■ **Available records**:
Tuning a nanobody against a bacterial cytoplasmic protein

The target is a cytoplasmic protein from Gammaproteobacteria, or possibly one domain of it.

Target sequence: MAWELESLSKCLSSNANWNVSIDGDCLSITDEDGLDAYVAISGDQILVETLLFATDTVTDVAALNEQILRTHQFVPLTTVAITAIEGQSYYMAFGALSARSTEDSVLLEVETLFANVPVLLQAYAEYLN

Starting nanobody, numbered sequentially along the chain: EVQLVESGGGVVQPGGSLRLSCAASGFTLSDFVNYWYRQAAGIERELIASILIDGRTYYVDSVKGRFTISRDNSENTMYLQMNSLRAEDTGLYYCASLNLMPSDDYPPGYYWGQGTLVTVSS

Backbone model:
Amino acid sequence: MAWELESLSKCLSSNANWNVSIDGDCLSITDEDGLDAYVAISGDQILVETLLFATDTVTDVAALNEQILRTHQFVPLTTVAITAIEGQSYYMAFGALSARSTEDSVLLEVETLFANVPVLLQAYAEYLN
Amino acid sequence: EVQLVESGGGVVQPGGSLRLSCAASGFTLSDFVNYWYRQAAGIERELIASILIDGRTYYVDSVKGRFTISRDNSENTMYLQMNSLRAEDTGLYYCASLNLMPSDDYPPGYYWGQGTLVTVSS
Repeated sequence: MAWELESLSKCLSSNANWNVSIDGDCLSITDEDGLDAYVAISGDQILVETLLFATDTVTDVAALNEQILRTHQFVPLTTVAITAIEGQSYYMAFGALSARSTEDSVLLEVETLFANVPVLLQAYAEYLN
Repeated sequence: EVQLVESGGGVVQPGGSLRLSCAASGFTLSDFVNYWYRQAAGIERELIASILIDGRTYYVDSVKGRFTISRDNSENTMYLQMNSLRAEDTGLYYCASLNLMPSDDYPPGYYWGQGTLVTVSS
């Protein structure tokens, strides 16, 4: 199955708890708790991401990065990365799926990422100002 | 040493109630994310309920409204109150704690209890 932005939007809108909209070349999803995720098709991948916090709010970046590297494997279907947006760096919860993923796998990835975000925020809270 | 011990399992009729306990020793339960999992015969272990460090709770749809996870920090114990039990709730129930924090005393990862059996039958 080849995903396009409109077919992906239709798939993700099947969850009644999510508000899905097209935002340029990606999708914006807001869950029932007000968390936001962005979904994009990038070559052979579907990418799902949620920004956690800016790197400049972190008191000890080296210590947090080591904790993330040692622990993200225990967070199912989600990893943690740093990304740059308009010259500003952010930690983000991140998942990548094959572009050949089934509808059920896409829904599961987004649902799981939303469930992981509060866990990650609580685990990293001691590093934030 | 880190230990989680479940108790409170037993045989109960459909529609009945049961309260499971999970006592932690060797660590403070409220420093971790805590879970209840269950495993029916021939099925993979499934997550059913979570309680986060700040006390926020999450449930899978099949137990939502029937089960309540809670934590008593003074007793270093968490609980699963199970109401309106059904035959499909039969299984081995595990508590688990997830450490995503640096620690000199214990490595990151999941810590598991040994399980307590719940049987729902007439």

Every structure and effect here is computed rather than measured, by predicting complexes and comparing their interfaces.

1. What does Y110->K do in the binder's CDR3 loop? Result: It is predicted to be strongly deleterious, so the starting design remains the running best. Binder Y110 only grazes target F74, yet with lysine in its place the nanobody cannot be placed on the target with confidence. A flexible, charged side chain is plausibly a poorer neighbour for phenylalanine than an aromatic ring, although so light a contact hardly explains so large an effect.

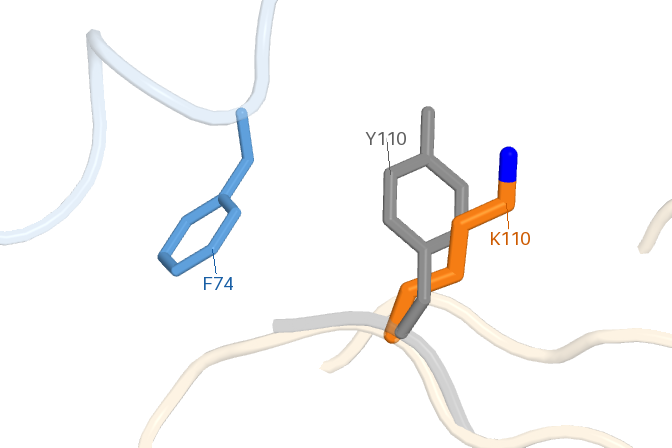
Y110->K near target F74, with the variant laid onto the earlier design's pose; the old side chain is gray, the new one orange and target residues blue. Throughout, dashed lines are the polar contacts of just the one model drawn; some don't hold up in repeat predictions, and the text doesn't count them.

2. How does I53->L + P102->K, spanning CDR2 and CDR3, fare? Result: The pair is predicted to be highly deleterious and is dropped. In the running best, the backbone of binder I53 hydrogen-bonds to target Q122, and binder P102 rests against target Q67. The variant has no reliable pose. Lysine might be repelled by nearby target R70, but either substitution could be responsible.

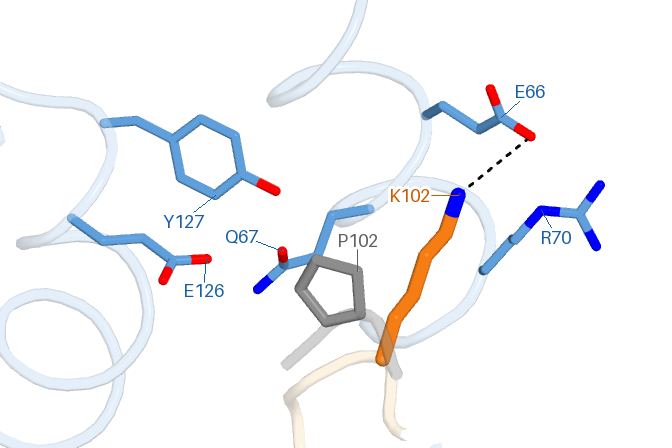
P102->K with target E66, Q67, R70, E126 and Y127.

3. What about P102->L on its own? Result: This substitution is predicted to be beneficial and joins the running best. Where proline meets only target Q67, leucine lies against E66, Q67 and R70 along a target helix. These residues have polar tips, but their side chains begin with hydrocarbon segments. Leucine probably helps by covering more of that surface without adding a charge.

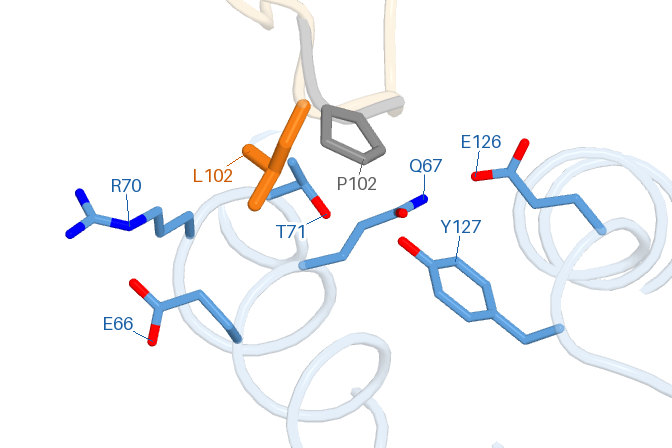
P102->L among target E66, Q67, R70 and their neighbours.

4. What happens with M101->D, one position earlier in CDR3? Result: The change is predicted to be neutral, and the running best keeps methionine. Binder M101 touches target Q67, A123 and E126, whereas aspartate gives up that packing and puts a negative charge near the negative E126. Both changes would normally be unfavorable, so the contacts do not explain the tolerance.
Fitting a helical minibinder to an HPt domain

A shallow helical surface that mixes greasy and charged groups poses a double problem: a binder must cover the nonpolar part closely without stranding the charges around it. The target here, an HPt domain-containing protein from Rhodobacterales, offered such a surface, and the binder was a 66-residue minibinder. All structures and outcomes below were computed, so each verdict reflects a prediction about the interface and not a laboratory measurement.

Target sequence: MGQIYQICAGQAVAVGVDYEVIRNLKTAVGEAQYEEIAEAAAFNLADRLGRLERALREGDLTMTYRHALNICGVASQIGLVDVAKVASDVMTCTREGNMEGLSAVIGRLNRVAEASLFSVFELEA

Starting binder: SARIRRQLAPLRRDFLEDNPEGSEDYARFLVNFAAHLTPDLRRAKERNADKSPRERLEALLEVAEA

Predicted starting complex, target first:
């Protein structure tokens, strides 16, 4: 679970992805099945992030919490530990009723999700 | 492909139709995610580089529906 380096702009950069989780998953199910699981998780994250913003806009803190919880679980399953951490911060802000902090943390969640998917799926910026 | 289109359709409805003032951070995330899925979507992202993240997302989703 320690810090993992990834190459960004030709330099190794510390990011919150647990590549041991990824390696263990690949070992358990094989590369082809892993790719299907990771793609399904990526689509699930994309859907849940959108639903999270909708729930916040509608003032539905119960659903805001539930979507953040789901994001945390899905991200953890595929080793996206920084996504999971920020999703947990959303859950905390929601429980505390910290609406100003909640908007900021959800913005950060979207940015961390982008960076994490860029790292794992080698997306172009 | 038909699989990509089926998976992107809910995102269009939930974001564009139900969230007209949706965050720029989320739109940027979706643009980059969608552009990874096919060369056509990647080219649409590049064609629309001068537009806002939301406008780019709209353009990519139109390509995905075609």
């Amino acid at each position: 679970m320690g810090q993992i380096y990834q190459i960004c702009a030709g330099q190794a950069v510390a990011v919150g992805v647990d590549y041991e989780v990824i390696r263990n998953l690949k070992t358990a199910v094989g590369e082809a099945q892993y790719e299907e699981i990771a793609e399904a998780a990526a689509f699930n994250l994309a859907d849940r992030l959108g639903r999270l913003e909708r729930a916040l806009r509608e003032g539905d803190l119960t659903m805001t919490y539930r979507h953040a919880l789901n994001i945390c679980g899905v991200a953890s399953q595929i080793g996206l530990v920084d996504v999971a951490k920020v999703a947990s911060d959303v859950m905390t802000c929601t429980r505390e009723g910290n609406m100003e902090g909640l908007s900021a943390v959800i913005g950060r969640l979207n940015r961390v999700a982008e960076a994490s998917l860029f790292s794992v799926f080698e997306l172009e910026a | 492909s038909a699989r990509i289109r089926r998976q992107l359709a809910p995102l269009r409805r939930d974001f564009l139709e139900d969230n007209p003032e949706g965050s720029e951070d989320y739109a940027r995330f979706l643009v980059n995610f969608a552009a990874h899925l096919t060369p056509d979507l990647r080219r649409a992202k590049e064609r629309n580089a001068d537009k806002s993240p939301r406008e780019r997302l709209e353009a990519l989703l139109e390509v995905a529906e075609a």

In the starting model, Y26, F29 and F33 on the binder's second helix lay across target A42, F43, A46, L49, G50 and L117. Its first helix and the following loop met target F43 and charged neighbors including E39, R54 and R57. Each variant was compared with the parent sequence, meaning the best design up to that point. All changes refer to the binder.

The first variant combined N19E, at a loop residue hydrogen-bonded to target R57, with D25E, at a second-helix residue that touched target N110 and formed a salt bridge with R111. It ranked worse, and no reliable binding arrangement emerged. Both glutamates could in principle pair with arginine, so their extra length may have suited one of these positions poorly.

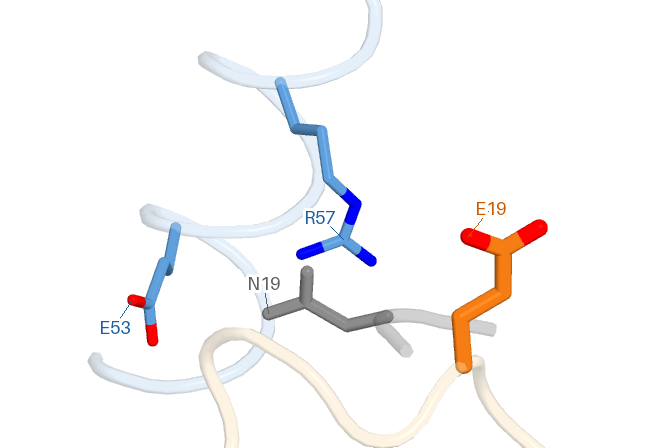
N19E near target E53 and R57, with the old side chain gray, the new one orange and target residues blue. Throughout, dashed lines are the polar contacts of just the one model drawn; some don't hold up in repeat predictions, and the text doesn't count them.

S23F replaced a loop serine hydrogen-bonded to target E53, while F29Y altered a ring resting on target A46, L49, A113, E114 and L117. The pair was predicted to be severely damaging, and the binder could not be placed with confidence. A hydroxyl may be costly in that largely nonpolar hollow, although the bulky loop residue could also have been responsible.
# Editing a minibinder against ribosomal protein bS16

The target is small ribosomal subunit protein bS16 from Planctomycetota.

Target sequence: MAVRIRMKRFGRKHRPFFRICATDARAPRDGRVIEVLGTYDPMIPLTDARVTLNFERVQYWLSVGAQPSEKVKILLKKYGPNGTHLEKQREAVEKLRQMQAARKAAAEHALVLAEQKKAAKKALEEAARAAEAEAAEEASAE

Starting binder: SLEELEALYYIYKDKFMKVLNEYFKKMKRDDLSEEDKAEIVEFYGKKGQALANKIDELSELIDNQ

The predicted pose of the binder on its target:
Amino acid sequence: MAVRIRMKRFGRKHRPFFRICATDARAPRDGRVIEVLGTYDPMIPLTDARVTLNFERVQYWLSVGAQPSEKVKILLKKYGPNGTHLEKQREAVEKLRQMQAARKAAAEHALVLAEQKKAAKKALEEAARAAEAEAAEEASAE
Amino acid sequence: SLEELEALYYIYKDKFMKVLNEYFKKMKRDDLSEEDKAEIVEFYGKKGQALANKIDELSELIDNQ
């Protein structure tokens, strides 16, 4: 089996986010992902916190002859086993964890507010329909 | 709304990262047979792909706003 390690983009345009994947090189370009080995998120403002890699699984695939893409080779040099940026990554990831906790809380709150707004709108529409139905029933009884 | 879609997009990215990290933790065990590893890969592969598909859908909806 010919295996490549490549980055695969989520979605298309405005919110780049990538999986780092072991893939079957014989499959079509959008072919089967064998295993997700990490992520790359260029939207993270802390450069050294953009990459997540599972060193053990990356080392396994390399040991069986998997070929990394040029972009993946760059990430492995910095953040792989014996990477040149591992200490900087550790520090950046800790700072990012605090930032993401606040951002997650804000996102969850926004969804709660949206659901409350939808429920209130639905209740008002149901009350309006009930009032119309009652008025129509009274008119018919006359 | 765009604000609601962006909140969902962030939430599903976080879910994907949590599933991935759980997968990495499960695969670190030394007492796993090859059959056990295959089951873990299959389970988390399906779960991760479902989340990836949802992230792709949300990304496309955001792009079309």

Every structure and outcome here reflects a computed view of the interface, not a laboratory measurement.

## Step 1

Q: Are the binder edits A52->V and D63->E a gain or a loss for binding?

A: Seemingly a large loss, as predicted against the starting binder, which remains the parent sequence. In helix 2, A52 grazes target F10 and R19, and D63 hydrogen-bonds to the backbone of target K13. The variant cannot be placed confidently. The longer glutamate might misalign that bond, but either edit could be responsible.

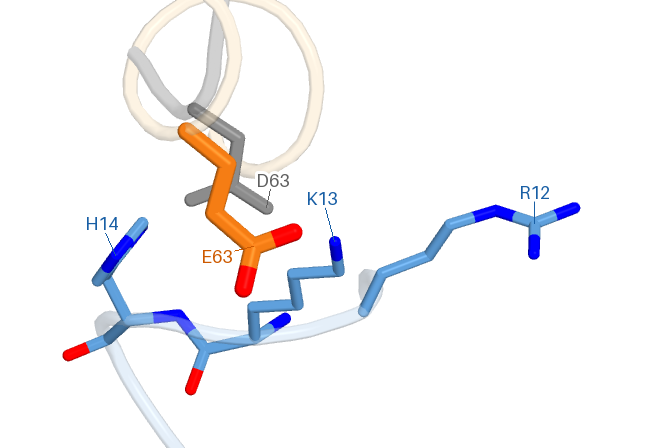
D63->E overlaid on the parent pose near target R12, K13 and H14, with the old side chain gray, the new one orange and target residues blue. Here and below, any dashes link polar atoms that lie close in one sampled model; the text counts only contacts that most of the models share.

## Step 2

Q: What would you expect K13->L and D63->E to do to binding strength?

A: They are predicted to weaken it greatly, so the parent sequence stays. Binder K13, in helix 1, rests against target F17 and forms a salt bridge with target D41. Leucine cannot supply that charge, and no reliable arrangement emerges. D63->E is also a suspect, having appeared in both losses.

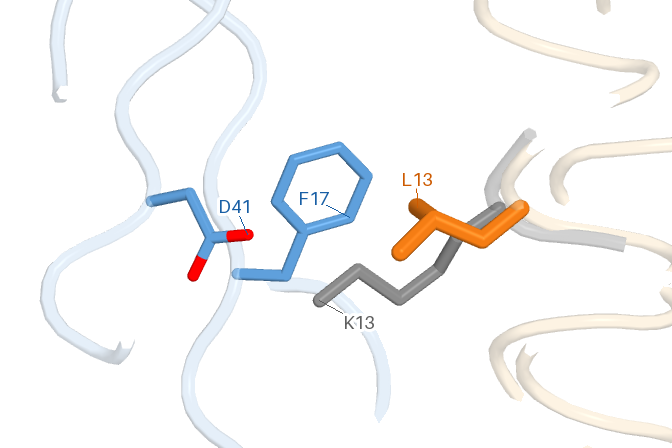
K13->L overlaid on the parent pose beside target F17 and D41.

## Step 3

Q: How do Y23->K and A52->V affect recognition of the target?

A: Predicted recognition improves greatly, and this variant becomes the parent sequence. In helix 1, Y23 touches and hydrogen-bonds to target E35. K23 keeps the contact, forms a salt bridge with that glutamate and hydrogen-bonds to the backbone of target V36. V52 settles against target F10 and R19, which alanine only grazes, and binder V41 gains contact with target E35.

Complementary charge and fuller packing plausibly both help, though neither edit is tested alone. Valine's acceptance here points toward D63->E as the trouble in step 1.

■ **Task goal**:
For the records above, state how many lines include the string "bonds", giving the number and nothing else.

■ **Answer to this exercise**:
3